If you only want to read one section of the devastating report on Providence schools that came out this week, skip down to page 74 and take a look at what outgoing Superintendent Christopher Maher had to say about the district.
Maher, whose decision to resign is part of the reason the state chose to take a deeper look at the city’s schools, offered a disturbing glimpse of what it’s like to lead such a troubled school system.
Among the most concerning points:
• When it comes to school governance, Maher said the endless layers of bureaucracy are because “no one wanted to lose control.” He specifically referred to Mayor Jorge Elorza’s tendency to micro-manage the district.

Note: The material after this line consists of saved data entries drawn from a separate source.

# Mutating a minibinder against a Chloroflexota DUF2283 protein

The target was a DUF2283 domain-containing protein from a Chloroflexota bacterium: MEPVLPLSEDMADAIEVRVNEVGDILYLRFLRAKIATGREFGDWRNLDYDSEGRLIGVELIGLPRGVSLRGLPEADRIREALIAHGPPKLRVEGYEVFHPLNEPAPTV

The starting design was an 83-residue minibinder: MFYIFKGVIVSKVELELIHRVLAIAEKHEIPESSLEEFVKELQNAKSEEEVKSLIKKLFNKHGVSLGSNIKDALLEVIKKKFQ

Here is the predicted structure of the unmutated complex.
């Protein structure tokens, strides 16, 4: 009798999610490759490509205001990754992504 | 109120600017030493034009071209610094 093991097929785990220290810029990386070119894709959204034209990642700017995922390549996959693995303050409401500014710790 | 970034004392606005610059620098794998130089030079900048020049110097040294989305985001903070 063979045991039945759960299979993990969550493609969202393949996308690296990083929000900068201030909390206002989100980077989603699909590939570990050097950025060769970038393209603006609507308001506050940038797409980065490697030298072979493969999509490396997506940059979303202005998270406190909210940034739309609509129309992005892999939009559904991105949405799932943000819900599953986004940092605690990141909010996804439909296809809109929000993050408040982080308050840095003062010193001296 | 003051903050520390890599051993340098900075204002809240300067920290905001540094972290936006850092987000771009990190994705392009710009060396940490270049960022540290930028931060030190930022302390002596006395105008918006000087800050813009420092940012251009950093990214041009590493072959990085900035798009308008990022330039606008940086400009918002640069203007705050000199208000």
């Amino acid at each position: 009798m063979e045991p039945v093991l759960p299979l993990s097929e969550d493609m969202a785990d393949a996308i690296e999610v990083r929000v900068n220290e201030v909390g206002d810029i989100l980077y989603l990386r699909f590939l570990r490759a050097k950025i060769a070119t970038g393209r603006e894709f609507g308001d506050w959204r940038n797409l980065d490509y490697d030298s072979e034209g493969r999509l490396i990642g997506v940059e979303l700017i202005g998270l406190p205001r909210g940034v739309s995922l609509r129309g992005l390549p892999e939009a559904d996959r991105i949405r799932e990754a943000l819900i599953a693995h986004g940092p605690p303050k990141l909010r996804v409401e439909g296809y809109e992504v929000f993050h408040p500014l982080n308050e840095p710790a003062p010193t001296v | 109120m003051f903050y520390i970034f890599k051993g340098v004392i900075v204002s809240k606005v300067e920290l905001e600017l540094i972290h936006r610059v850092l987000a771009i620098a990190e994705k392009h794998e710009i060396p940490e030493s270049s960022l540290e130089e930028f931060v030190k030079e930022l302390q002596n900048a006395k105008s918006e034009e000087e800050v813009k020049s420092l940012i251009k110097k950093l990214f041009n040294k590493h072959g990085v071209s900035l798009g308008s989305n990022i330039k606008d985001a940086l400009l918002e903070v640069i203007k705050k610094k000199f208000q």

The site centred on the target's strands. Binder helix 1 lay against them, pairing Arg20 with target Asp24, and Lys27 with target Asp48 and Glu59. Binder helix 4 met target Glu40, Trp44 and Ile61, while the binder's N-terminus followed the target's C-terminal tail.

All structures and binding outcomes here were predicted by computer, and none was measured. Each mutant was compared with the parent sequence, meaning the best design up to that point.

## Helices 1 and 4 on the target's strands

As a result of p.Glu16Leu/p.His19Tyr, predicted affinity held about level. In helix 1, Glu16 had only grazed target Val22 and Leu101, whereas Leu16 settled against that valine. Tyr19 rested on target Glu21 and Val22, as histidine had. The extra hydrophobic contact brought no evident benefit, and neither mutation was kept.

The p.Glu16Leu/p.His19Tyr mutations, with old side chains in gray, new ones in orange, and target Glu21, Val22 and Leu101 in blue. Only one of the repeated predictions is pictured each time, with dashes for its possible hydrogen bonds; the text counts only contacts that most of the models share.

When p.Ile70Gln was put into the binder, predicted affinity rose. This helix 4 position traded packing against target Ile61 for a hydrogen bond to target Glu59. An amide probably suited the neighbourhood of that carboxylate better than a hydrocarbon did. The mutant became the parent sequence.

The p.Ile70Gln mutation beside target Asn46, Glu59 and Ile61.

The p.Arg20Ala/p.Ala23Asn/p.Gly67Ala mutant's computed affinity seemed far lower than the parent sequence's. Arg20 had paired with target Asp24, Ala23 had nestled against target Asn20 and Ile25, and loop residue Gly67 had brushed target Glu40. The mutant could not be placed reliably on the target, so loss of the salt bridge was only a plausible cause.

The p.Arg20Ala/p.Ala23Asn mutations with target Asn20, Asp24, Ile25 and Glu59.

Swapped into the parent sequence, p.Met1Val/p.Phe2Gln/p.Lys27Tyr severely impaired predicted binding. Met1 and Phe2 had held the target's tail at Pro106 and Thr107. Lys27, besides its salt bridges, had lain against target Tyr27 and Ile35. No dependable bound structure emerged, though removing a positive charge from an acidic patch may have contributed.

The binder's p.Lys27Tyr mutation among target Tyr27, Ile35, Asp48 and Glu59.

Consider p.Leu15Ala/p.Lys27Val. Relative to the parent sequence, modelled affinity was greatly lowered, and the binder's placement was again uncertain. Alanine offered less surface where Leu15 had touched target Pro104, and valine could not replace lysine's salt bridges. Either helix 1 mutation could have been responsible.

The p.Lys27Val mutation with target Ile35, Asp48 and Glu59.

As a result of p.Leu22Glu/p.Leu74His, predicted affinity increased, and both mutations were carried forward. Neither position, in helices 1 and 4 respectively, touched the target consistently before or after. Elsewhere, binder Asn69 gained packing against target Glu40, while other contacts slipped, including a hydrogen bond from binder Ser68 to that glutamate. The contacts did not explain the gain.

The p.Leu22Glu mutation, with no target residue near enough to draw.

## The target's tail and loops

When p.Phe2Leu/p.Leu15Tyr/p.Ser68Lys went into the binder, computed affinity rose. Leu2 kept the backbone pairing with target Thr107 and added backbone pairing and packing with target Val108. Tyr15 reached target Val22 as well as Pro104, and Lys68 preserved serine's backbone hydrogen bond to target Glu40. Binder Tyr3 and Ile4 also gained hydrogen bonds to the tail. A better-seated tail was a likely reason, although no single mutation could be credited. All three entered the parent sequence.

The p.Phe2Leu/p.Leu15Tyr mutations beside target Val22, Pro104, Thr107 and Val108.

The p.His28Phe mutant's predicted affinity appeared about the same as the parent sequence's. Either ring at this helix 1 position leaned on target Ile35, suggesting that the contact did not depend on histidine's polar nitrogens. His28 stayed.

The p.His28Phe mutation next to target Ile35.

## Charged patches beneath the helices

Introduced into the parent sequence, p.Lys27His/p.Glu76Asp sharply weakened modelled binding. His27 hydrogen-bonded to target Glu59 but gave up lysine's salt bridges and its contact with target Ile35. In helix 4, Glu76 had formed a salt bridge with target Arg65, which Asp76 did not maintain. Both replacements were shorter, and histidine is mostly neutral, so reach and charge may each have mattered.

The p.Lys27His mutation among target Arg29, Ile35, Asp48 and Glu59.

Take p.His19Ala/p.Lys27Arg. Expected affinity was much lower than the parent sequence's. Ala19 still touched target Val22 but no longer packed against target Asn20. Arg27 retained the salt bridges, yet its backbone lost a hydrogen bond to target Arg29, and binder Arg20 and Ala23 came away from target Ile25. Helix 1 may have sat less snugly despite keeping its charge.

• On low expectations for students, he said there is an inadequate teacher pipeline in the state, noting that Rhode Island College produced only six certified science teachers last year.
• In a state where English learners are the fastest-growing population, he said it took someone’s personal relationship with House Speaker Nicholas Mattiello to win just a few million dollars in extra funding for those students. That was a reference to an appeal from lobbyists close to the speaker who helped secure the money.
Keep in mind, Maher knows dysfunction when he sees it. His previous job was to assist struggling school districts all over the country. He also worked as a principal in Baltimore.
Don’t think this was a hit-and-run move by Maher, either. He may be leaving the district, but he’s staying in Providence. And he plans to keep his own children in the public schools.
NEED TO KNOW
Rhode Map wants to hear from you. If you’ve got a scoop or a link to an interesting news story in Rhode Island, e-mail us at RInews@globe.com.
• It looked like legislation that would extend the statute of limitations on lawsuits by victims of child sexual abuse might die on Smith Hill, but Amanda Milkovits digs into how a compromise was reached.
• CNN chief international anchor Christiane Amanpour pays tribute to investigative reporter Jim Tarican i , whose funeral is this morning.
• Did you watch the first presidential debate last night? The Globe’s James Pindell offers a great scorecard for each candidate. (Spoiler: Lots of love for Julián Castro.)
• Providence Councilman David Salvatore is again calling for his colleagues to change an ordinance that requires most city purchases above $5,000 to be approved by the council. The policy was criticized in the Providence schools report and Education Commissioner Angélica Infante-Green has called it “unheard of.”
• On the environmental front, Rhode Island’s Office of Energy Resources reports that the state now has 16,021 people working in the clean energy sector, up 74 percent since 2014.
WHAT’S ON TAP TODAY
Each day, Rhode Map offers a cheat sheet breaking down what’s happening in Rhode Island. Have an idea? E-mail us at RInews@globe.com.
• The Rhode Island Senate is planning to vote on the state’s $9.9 billion budget for the fiscal year that begins July 1. No major changes are expected.
• With the US Supreme Court set to rule on whether a citizenship question can be added to the census, Rhode Island’s Complete Count Committee will hold a press conference at 2 p.m. at the Federal Hill House in Providence. Remember, the census will decide whether the state loses a member of Congress.
• There are only four days left in the fiscal year, so the Providence City Council is under the gun to pass a budget. The Finance Committee has scheduled meetings for tonight, tomorrow, and Saturday with the hope of wrapping things up quickly, but the full council hasn’t set a vote yet.